### Assigned task
Every line from the one holding "N to K at 22, with" through the one holding "F to Y at 51, beside target P110 and E112." in the data below must be returned exactly, both ends included, with pictures left out and nothing else added.

### Supplied material
+===+

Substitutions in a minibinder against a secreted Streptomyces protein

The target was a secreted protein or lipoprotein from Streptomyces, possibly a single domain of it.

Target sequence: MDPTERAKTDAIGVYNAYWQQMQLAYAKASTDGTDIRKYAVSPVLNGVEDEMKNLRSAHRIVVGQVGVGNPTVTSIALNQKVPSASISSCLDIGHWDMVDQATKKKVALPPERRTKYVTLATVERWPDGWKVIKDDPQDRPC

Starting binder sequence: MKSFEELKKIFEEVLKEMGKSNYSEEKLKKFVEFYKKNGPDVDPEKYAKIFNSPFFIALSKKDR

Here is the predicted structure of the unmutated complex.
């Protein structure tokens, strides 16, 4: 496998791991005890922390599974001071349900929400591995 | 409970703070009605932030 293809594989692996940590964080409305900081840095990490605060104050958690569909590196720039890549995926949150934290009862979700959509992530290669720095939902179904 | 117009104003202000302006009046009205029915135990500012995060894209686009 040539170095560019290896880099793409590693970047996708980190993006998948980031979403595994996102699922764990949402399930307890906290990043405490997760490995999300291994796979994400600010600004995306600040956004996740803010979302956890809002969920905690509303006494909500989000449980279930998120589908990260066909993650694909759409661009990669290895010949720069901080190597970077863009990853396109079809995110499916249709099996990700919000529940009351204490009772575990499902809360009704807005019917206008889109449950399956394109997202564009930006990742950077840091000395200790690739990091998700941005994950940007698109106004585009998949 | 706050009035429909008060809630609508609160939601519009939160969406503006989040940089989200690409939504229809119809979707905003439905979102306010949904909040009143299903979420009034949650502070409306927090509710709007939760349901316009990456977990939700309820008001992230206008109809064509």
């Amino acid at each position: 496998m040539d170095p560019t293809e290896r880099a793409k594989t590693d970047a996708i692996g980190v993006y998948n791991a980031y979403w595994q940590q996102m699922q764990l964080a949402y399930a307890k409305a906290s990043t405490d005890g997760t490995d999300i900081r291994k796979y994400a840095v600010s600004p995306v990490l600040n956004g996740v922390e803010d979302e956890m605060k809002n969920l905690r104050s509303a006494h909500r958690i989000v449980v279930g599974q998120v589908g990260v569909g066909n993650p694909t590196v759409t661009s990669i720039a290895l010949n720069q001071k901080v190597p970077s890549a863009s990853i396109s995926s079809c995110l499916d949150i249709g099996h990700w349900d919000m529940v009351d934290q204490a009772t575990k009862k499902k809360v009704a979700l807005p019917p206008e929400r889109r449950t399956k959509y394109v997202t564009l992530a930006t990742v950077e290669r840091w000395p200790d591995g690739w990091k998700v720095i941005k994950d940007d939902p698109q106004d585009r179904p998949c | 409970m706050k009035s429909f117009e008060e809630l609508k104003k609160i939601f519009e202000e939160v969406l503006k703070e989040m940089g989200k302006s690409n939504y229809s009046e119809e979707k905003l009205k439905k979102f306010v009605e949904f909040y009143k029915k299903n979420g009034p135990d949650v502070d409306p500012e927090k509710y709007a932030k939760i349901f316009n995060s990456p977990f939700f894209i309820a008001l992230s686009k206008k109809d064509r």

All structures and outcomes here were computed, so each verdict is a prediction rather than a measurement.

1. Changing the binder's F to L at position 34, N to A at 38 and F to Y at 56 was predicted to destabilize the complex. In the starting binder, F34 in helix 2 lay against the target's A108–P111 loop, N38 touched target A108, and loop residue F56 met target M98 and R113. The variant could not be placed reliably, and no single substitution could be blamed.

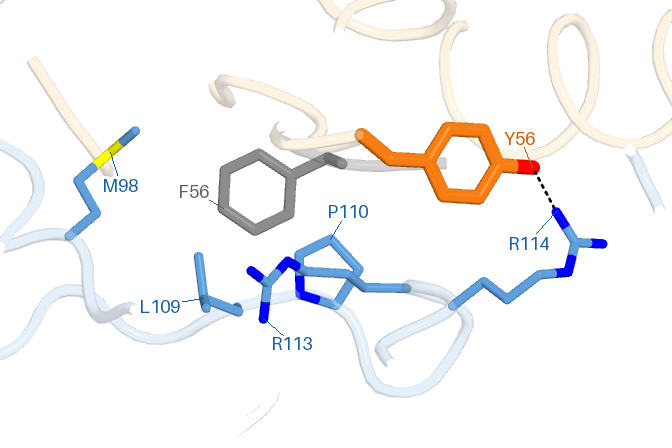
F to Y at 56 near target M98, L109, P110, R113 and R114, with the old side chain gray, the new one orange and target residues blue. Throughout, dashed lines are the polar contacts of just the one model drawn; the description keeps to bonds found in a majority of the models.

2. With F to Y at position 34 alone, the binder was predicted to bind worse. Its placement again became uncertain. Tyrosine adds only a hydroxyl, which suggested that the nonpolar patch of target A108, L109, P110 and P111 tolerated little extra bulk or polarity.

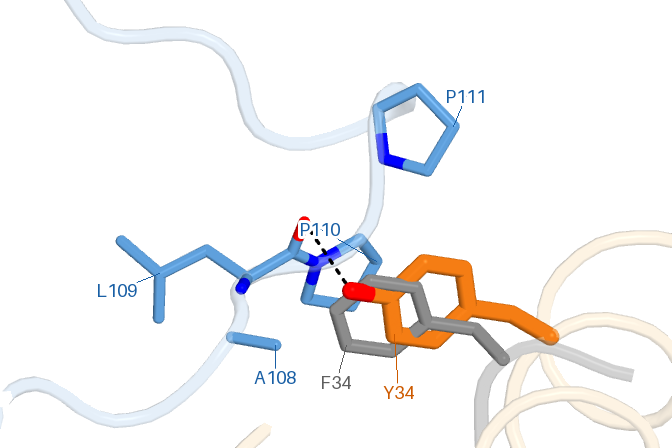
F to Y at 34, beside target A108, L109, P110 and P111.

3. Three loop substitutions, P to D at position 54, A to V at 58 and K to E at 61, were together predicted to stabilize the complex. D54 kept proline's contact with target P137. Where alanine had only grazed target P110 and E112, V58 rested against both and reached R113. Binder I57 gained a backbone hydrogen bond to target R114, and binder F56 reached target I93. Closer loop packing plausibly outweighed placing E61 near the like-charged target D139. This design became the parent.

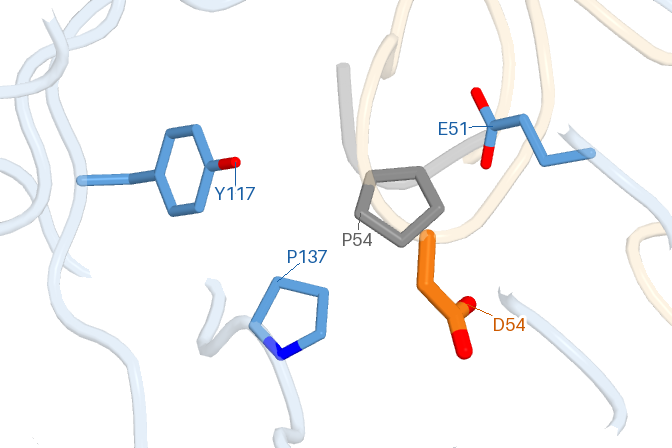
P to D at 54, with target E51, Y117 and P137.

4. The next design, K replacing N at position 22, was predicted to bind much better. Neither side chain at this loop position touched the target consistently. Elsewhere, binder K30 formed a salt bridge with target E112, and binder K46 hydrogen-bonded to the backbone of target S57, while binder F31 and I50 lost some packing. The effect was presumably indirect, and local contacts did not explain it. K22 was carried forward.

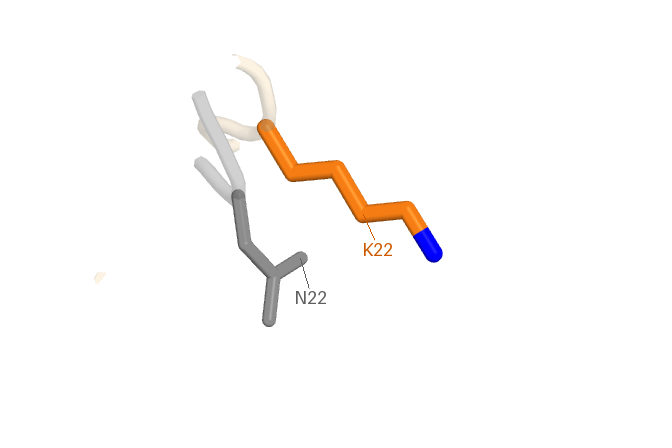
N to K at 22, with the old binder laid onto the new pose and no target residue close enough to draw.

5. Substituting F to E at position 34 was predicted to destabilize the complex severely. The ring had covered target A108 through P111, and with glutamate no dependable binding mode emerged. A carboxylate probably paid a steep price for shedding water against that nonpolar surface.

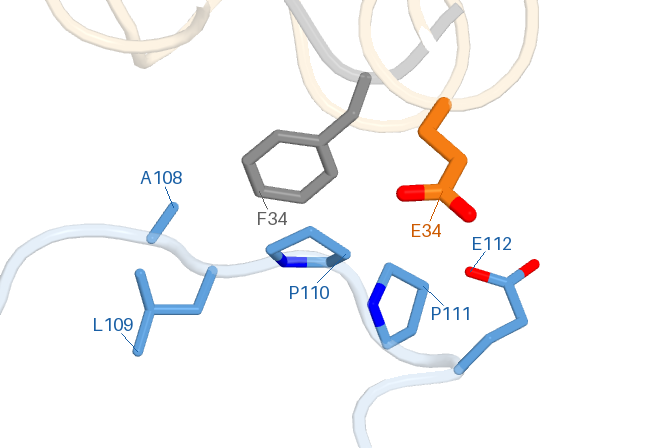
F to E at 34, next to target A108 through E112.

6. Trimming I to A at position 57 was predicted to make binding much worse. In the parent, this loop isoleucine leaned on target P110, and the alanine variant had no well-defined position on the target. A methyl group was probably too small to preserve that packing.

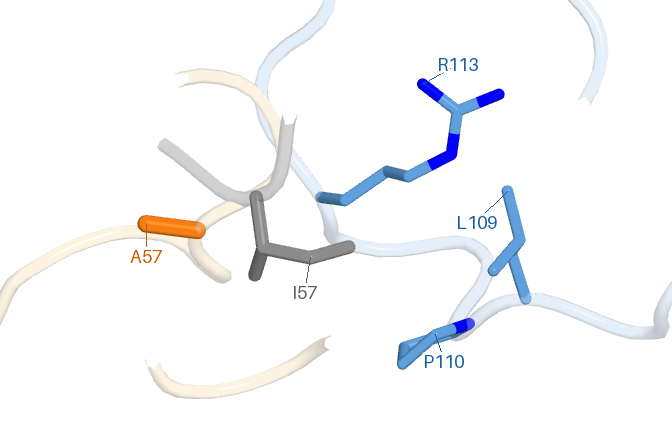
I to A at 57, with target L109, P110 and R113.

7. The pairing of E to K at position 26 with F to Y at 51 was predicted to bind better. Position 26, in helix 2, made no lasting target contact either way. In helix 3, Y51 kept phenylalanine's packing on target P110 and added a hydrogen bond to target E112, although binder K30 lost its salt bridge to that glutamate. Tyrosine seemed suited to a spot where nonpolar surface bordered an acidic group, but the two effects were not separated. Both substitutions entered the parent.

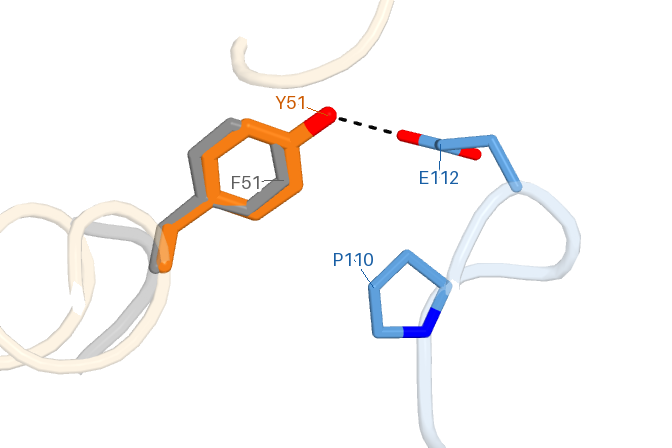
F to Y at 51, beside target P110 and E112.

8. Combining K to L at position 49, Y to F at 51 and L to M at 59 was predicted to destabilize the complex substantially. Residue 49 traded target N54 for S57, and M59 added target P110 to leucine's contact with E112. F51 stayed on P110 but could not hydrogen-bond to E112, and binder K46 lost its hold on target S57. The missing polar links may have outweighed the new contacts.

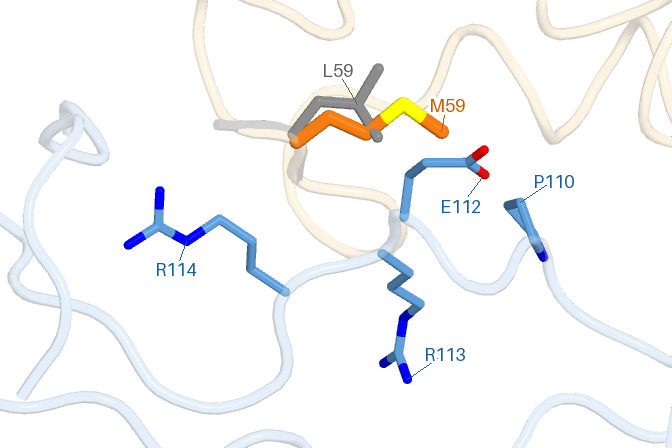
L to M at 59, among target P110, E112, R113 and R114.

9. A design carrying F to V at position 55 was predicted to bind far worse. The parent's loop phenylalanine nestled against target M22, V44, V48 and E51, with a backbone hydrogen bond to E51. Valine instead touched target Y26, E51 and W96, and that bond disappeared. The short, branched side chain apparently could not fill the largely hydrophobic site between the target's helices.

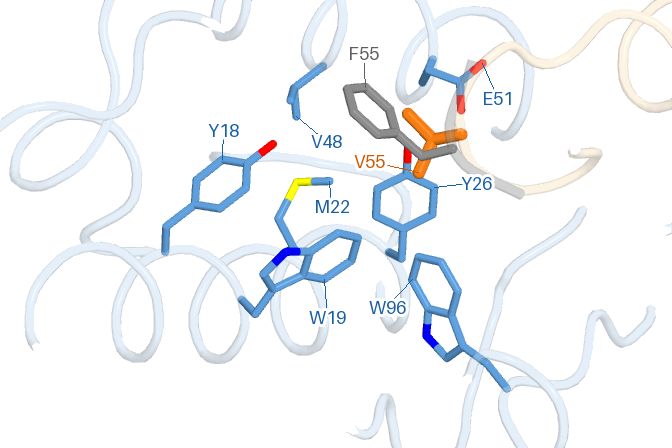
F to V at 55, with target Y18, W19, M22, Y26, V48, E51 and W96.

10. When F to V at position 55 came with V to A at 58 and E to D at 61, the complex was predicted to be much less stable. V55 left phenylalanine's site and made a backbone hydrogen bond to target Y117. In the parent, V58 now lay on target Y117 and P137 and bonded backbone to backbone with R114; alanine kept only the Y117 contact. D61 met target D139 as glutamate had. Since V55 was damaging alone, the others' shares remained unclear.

+===+

### Task result
N to K at 22, with the old binder laid onto the new pose and no target residue close enough to draw.

5. Substituting F to E at position 34 was predicted to destabilize the complex severely. The ring had covered target A108 through P111, and with glutamate no dependable binding mode emerged. A carboxylate probably paid a steep price for shedding water against that nonpolar surface.

F to E at 34, next to target A108 through E112.

6. Trimming I to A at position 57 was predicted to make binding much worse. In the parent, this loop isoleucine leaned on target P110, and the alanine variant had no well-defined position on the target. A methyl group was probably too small to preserve that packing.

I to A at 57, with target L109, P110 and R113.

7. The pairing of E to K at position 26 with F to Y at 51 was predicted to bind better. Position 26, in helix 2, made no lasting target contact either way. In helix 3, Y51 kept phenylalanine's packing on target P110 and added a hydrogen bond to target E112, although binder K30 lost its salt bridge to that glutamate. Tyrosine seemed suited to a spot where nonpolar surface bordered an acidic group, but the two effects were not separated. Both substitutions entered the parent.

F to Y at 51, beside target P110 and E112.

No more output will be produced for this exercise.